Esas No: 2021/10838
Karar No: 2022/5476
Karar Tarihi: 24.03.2022
Yargıtay 5. Hukuk Dairesi 2021/10838 Esas 2022/5476 Karar Sayılı İlamı
Özet:
Trabzon Bölge Adliye Mahkemesi 2. Hukuk Dairesi tarafından görülen bir davada, kamulaştırmasız el atılma sonucu üzerinden enerji nakil hattı geçirilen taşınmazın irtifak hakkı karşılığının tahsili istenmiştir. İlk derece mahkemesince davanın kabulüne karar verildiği ancak davalı idare vekili tarafından yapılan istinaf başvurusu sonucu, hak düşürücü süre nedeniyle davanın usulden reddine karar verilmiştir. Dava konusu taşınmazın kadastro tespitin 01.06.2009 tarihinde kesinleştiği ve 10 yıllık hak düşürücü süre geçtikten sonra davanın açıldığı anlaşılmıştır. Bu nedenle, HMK'nın 353/1-b-2 maddesi uyarınca davanın usulden reddine karar verilmesi gerektiği sonucuna varılmıştır. Karar temyiz edilmiş ancak temyiz itirazları yerinde bulunmadığından kararın ONANMASINA karar verilmiş ve temyiz harcının Hazineye irad kaydedilmesi hüküm altına alınmıştır.

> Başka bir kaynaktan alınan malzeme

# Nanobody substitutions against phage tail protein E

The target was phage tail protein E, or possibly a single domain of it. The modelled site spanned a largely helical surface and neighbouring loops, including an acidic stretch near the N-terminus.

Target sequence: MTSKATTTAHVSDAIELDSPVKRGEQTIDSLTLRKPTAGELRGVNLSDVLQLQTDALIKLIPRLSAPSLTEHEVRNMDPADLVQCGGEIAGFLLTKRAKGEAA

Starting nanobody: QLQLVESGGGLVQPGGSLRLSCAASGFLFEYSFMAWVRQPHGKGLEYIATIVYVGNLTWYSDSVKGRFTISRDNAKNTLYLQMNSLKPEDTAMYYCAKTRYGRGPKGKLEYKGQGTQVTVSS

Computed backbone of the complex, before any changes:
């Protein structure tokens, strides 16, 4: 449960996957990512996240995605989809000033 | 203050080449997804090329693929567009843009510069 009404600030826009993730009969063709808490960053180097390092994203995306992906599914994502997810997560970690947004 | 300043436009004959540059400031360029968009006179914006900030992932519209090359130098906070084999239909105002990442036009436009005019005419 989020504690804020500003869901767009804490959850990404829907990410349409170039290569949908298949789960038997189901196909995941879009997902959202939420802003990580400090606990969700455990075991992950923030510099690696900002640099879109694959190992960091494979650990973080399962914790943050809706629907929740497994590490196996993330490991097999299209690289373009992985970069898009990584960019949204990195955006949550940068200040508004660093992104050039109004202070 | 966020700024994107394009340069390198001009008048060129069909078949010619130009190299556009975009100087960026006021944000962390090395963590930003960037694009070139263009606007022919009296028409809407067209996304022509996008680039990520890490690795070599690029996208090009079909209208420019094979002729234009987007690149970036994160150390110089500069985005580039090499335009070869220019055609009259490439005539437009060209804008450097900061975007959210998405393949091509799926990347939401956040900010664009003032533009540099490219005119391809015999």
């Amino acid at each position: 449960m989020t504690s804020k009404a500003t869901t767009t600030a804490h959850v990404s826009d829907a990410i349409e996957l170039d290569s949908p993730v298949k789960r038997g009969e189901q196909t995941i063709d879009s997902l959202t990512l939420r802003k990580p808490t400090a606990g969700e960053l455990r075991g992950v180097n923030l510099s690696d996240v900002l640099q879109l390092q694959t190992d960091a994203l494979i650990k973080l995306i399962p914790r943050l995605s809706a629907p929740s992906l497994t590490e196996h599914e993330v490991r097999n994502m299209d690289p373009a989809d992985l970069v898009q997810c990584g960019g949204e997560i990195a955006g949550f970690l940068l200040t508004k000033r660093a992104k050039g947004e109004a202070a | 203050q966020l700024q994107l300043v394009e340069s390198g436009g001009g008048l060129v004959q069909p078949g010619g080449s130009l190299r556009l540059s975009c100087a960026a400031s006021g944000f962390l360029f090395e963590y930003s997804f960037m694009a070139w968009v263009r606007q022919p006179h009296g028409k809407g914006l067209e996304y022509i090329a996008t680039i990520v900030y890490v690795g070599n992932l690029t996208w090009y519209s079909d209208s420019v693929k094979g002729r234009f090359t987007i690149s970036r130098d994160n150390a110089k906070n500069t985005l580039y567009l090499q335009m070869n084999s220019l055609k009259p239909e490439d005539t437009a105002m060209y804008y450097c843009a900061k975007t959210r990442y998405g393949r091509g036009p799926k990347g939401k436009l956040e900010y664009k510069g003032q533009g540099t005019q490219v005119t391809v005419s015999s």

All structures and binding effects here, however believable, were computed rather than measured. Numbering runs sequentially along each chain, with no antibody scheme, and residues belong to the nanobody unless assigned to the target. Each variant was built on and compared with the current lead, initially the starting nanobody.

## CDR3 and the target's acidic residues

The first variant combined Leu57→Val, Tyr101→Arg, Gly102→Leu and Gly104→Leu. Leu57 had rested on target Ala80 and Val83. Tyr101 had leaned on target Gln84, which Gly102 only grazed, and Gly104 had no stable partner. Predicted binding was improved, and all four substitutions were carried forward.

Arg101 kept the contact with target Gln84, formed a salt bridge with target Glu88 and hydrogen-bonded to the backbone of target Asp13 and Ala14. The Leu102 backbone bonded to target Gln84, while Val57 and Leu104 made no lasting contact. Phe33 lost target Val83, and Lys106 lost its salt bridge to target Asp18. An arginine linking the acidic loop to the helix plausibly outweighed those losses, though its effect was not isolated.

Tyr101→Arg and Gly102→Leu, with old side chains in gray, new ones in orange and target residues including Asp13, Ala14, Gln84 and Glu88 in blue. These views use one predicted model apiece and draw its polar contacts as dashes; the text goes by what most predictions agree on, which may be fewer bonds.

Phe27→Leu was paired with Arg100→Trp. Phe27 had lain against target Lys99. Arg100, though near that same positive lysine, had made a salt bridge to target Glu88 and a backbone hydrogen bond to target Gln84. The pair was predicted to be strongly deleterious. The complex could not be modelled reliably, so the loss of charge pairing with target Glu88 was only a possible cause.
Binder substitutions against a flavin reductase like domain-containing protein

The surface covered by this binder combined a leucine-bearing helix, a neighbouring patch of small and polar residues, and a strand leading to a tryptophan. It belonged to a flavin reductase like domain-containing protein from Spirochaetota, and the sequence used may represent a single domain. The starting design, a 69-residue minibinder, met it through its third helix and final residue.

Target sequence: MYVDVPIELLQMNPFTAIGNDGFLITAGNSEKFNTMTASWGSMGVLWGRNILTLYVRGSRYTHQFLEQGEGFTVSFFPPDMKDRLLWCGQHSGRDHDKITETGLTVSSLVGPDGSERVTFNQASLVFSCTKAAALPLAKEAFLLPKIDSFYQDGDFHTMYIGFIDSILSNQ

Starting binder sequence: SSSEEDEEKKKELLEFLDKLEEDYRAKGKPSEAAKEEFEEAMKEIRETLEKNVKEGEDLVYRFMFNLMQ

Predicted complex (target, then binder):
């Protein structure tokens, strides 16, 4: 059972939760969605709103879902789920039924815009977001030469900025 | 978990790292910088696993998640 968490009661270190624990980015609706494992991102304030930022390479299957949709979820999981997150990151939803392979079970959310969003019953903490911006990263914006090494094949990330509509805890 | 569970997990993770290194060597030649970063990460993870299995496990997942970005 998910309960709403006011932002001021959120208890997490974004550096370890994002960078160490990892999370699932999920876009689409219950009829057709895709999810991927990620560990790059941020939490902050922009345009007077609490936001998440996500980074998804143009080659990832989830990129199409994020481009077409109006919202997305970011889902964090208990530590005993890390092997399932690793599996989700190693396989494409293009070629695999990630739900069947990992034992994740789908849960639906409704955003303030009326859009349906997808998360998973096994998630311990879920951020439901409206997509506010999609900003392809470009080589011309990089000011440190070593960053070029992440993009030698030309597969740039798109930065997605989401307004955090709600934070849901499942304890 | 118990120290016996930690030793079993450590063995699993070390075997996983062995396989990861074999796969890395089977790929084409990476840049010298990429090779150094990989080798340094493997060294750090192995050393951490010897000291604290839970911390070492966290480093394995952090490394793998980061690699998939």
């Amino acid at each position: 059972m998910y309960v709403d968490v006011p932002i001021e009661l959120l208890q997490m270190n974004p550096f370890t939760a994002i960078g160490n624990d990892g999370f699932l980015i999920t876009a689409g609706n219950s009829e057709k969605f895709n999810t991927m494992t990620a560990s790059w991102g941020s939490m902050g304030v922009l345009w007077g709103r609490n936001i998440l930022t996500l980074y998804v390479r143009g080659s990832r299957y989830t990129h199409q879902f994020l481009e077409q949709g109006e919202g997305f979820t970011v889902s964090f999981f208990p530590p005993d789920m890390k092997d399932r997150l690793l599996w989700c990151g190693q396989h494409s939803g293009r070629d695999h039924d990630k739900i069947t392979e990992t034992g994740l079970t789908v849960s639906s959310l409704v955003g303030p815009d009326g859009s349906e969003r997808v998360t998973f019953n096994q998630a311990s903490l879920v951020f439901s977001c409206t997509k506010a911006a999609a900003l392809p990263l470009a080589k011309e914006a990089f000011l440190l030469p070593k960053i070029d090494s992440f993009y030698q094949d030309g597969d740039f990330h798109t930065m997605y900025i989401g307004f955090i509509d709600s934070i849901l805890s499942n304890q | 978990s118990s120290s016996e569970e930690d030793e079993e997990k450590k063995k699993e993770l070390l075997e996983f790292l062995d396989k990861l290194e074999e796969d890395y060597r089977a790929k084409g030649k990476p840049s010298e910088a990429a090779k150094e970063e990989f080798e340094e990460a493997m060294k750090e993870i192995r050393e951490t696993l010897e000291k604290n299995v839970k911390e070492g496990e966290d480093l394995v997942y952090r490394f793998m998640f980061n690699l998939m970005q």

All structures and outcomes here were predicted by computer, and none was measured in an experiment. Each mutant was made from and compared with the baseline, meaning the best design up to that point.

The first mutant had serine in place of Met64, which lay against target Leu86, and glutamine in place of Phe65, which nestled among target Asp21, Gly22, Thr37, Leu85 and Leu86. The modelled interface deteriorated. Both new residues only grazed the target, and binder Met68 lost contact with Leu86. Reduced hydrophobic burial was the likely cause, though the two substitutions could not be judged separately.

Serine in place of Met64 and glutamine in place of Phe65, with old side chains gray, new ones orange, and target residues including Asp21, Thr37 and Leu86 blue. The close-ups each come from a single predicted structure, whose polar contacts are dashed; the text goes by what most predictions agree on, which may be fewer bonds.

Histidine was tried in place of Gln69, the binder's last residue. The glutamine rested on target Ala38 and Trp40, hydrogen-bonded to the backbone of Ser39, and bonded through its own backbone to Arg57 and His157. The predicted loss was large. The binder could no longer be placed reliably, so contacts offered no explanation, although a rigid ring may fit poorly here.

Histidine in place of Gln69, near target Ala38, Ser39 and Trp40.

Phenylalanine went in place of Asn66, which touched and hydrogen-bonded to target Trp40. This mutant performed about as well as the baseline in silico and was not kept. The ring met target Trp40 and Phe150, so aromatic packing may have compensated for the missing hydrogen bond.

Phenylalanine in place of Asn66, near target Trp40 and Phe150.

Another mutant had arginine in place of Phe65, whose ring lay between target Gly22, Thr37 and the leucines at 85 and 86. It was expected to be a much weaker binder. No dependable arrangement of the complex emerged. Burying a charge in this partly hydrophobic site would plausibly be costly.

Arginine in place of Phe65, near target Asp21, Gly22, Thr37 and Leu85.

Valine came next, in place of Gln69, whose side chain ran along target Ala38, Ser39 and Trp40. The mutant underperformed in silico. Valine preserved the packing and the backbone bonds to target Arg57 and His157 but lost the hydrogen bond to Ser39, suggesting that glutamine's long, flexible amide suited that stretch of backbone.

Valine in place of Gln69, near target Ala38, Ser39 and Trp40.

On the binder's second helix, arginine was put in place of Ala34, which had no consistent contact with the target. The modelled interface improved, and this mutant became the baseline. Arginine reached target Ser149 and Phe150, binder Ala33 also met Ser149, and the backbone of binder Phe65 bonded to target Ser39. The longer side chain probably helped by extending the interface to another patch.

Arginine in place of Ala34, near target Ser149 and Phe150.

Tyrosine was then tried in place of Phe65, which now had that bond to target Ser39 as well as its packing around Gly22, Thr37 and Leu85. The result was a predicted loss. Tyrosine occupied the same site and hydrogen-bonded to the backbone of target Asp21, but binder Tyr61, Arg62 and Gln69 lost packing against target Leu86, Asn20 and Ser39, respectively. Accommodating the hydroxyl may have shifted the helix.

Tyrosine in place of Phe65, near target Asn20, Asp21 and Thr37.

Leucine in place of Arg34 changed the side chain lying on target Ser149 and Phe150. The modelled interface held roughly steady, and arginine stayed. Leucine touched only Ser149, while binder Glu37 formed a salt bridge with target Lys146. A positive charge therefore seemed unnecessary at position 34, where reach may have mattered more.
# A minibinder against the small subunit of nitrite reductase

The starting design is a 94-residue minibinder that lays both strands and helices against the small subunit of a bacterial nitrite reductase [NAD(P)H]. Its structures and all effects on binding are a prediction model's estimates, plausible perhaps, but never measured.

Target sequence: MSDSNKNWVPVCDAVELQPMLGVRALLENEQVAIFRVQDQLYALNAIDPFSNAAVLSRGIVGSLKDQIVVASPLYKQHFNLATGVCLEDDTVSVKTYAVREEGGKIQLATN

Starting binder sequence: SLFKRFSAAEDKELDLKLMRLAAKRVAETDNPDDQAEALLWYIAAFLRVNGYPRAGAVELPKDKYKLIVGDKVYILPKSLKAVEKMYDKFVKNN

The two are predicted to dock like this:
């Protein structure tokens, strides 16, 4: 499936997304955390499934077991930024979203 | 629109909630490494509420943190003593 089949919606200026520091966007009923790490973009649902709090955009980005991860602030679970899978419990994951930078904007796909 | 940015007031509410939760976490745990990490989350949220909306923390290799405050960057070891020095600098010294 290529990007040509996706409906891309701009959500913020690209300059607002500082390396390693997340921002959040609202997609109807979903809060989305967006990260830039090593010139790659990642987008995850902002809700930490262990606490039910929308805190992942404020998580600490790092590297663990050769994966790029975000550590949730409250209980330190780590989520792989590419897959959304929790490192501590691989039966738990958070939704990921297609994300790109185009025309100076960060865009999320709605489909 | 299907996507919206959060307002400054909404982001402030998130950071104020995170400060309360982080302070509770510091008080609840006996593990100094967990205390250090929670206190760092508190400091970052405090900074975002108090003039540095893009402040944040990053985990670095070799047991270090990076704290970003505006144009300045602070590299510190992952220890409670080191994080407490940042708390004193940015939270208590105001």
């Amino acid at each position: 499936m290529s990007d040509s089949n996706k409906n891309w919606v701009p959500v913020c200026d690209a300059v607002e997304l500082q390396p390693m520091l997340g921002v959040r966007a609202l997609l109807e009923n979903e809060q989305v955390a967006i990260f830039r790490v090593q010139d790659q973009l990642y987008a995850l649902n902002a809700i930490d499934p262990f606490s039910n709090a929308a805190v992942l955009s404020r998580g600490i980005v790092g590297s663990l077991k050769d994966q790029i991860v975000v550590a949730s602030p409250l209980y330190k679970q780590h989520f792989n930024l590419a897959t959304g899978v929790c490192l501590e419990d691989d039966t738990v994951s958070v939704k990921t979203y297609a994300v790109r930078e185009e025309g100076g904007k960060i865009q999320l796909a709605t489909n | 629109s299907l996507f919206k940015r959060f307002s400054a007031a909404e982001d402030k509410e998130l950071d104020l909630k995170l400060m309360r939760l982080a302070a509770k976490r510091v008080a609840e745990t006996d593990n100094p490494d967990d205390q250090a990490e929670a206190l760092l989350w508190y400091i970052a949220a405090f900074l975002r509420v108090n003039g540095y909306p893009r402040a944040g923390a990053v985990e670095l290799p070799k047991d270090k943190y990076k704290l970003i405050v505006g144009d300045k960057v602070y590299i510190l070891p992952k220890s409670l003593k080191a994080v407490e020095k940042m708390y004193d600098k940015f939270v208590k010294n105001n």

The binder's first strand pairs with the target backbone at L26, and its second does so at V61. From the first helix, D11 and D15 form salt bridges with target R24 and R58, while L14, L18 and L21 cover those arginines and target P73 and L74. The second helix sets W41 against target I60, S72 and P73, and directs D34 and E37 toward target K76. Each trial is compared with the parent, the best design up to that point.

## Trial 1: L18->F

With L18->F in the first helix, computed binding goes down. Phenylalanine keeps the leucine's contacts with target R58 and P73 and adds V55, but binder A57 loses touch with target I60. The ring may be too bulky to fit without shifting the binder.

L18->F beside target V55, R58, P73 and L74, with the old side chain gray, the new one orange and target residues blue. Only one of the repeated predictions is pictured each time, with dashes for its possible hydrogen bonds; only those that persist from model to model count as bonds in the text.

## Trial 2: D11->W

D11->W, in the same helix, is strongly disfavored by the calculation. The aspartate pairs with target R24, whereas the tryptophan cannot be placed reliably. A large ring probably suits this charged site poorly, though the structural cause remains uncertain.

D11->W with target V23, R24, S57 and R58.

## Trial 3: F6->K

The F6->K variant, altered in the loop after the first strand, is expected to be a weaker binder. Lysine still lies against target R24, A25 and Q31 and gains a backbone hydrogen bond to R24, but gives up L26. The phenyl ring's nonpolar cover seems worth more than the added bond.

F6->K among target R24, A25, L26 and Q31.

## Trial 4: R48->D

Kanun maddeleri olarak da 3402 sayılı Kadastro Kanunu'nun 12/3. maddesi ve HMK'nın 353/1-b-2 ve 370. maddeleri gösterilmiştir.
"İçtihat Metni"
MAHKEMESİ : Trabzon Bölge Adliye Mahkemesi 2. Hukuk Dairesi
Taraflar arasında görülen davanın yapılan yargılaması sonucunda; ilk derece mahkemesince verilen kararın istinaf incelemesi üzerine bölge adliye mahkemesinin yukarıda gün ve sayıları yazılı hükmünün Yargıtay’ca incelenmesi davacı vekilince istenilmiş olmakla, dosyadaki belgeler okunup uyuşmazlık anlaşıldıktan sonra gereği görüşülüp düşünüldü:
- K A R A R -
Dava, kamulaştırmasız el atılarak üzerinden enerji nakil hattı geçirilen taşınmazın irtifak hakkı karşılığının tahsili istemine ilişkindir.
İlk derece mahkemesince davanın kabulüne ilişkin olarak verilen karara karşı davalı idare vekili tarafından yapılan istinaf başvurusunun kabulü ile Trabzon Bölge Adliye Mahkemesi 2. Hukuk Dairesi'nce 6100 sayılı HMK’nın 353/1-b-2 maddesi uyarınca hak düşürücü süre nedeniyle davanın usulden reddine ilişkin yeniden esas hakkında hüküm kurulmuş; karar, davacı vekilince temyiz edilmiştir.
Dosyada bulunan kanıt ve belgelere, kararın dayandığı gerekçelere göre; 3402 sayılı Kadastro Kanunu'nun 12/3. maddesindeki "Bu tutanaklarda belirtilen haklara, sınırlandırma ve tespitlere ait tutanakların kesinleştiği tarihten itibaren 10 yıl geçtikten sonra kadastrodan önceki hukuki sebeplere dayanarak itiraz olunamaz ve dava açılamaz." maddesi dikkate alındığında dava konusu taşınmazın kadastro tespitinin 01.06.2009 tarihinde kesinleştiği, 10 yıllık hak düşürücü süre geçtikten sonra eldeki davanın açıldığı anlaşıldığından, ilk derece mahkemesinden verilen karara karşı yapılan istinaf başvurusunun kabulü ile HMK'nın 353/1-b-2 maddesi uyarınca davanın usulden reddine karar verilmesinde bir isabetsizlik görülmemiştir.
Davacı vekilinin temyiz itirazları yerinde olmadığından usul ve yasaya uygun olan hükmün HMK'nın 370. maddesi gereğince ONANMASINA, davacı idareden peşin alınan temyiz harcının Hazineye irad kaydedilmesine, 24/03/2022 gününde oybirliğiyle karar verildi.